● Supplied data
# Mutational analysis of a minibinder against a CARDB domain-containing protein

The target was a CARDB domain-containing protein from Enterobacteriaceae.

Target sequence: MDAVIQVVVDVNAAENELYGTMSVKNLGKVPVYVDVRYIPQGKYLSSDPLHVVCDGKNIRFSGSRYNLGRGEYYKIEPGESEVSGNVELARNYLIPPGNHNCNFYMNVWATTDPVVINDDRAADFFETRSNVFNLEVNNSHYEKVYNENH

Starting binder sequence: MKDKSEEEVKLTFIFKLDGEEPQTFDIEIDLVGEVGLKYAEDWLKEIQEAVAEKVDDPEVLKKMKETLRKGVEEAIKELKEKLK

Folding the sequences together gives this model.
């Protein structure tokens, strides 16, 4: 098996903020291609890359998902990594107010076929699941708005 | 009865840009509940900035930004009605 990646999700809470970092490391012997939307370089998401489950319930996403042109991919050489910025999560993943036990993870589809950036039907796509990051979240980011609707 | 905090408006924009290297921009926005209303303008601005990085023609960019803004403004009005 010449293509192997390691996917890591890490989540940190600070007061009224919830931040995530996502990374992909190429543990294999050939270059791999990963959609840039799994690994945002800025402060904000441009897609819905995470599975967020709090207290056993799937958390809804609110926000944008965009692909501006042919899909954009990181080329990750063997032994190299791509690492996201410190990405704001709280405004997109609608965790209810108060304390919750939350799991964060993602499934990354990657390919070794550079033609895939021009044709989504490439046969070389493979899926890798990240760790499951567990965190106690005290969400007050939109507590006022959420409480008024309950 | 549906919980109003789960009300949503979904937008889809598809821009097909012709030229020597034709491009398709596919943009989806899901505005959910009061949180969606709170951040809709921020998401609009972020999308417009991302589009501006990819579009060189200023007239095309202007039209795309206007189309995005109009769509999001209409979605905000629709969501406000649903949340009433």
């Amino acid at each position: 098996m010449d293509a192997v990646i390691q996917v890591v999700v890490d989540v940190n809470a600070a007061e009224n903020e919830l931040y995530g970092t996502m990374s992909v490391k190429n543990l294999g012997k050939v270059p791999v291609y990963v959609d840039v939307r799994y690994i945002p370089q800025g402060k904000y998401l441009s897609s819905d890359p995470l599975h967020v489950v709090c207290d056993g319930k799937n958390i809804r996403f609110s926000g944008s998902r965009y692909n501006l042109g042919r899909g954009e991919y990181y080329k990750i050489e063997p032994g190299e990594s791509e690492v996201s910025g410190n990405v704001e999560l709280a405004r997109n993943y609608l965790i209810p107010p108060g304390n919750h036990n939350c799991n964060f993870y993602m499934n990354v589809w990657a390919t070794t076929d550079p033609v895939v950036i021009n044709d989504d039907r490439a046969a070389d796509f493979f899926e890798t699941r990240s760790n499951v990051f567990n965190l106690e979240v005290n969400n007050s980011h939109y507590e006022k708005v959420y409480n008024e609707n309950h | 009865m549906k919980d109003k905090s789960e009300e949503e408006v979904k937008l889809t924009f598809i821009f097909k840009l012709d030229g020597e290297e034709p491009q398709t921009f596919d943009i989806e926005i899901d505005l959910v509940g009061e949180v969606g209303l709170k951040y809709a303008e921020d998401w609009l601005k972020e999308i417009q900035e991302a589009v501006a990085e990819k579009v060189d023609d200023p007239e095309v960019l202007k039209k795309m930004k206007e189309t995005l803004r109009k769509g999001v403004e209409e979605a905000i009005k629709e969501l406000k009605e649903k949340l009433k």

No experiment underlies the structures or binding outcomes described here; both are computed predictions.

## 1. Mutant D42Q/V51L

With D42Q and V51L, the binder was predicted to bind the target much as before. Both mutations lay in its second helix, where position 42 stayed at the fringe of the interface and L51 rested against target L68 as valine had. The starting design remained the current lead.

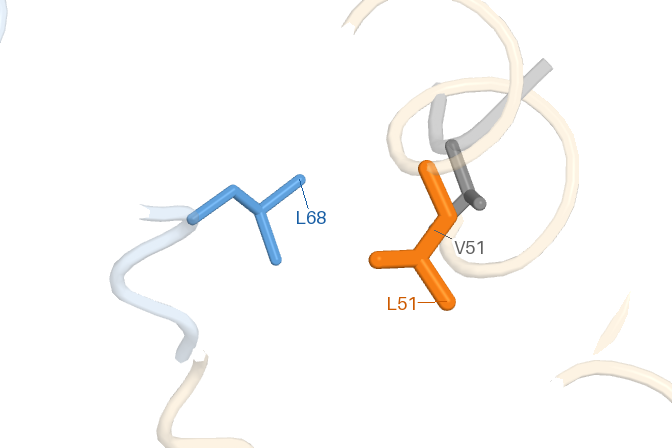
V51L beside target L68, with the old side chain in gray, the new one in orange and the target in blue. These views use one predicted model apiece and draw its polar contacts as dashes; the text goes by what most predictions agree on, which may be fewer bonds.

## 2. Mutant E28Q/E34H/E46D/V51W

● Problem requirements
Leaving out all pictures, transcribe the listing exactly.

● Answer space
# Mutational analysis of a minibinder against a CARDB domain-containing protein

The target was a CARDB domain-containing protein from Enterobacteriaceae.

Target sequence: MDAVIQVVVDVNAAENELYGTMSVKNLGKVPVYVDVRYIPQGKYLSSDPLHVVCDGKNIRFSGSRYNLGRGEYYKIEPGESEVSGNVELARNYLIPPGNHNCNFYMNVWATTDPVVINDDRAADFFETRSNVFNLEVNNSHYEKVYNENH

Starting binder sequence: MKDKSEEEVKLTFIFKLDGEEPQTFDIEIDLVGEVGLKYAEDWLKEIQEAVAEKVDDPEVLKKMKETLRKGVEEAIKELKEKLK

Folding the sequences together gives this model.
């Protein structure tokens, strides 16, 4: 098996903020291609890359998902990594107010076929699941708005 | 009865840009509940900035930004009605 990646999700809470970092490391012997939307370089998401489950319930996403042109991919050489910025999560993943036990993870589809950036039907796509990051979240980011609707 | 905090408006924009290297921009926005209303303008601005990085023609960019803004403004009005 010449293509192997390691996917890591890490989540940190600070007061009224919830931040995530996502990374992909190429543990294999050939270059791999990963959609840039799994690994945002800025402060904000441009897609819905995470599975967020709090207290056993799937958390809804609110926000944008965009692909501006042919899909954009990181080329990750063997032994190299791509690492996201410190990405704001709280405004997109609608965790209810108060304390919750939350799991964060993602499934990354990657390919070794550079033609895939021009044709989504490439046969070389493979899926890798990240760790499951567990965190106690005290969400007050939109507590006022959420409480008024309950 | 549906919980109003789960009300949503979904937008889809598809821009097909012709030229020597034709491009398709596919943009989806899901505005959910009061949180969606709170951040809709921020998401609009972020999308417009991302589009501006990819579009060189200023007239095309202007039209795309206007189309995005109009769509999001209409979605905000629709969501406000649903949340009433």
């Amino acid at each position: 098996m010449d293509a192997v990646i390691q996917v890591v999700v890490d989540v940190n809470a600070a007061e009224n903020e919830l931040y995530g970092t996502m990374s992909v490391k190429n543990l294999g012997k050939v270059p791999v291609y990963v959609d840039v939307r799994y690994i945002p370089q800025g402060k904000y998401l441009s897609s819905d890359p995470l599975h967020v489950v709090c207290d056993g319930k799937n958390i809804r996403f609110s926000g944008s998902r965009y692909n501006l042109g042919r899909g954009e991919y990181y080329k990750i050489e063997p032994g190299e990594s791509e690492v996201s910025g410190n990405v704001e999560l709280a405004r997109n993943y609608l965790i209810p107010p108060g304390n919750h036990n939350c799991n964060f993870y993602m499934n990354v589809w990657a390919t070794t076929d550079p033609v895939v950036i021009n044709d989504d039907r490439a046969a070389d796509f493979f899926e890798t699941r990240s760790n499951v990051f567990n965190l106690e979240v005290n969400n007050s980011h939109y507590e006022k708005v959420y409480n008024e609707n309950h | 009865m549906k919980d109003k905090s789960e009300e949503e408006v979904k937008l889809t924009f598809i821009f097909k840009l012709d030229g020597e290297e034709p491009q398709t921009f596919d943009i989806e926005i899901d505005l959910v509940g009061e949180v969606g209303l709170k951040y809709a303008e921020d998401w609009l601005k972020e999308i417009q900035e991302a589009v501006a990085e990819k579009v060189d023609d200023p007239e095309v960019l202007k039209k795309m930004k206007e189309t995005l803004r109009k769509g999001v403004e209409e979605a905000i009005k629709e969501l406000k009605e649903k949340l009433k």

No experiment underlies the structures or binding outcomes described here; both are computed predictions.

## 1. Mutant D42Q/V51L

With D42Q and V51L, the binder was predicted to bind the target much as before. Both mutations lay in its second helix, where position 42 stayed at the fringe of the interface and L51 rested against target L68 as valine had. The starting design remained the current lead.

V51L beside target L68, with the old side chain in gray, the new one in orange and the target in blue. These views use one predicted model apiece and draw its polar contacts as dashes; the text goes by what most predictions agree on, which may be fewer bonds.

## 2. Mutant E28Q/E34H/E46D/V51W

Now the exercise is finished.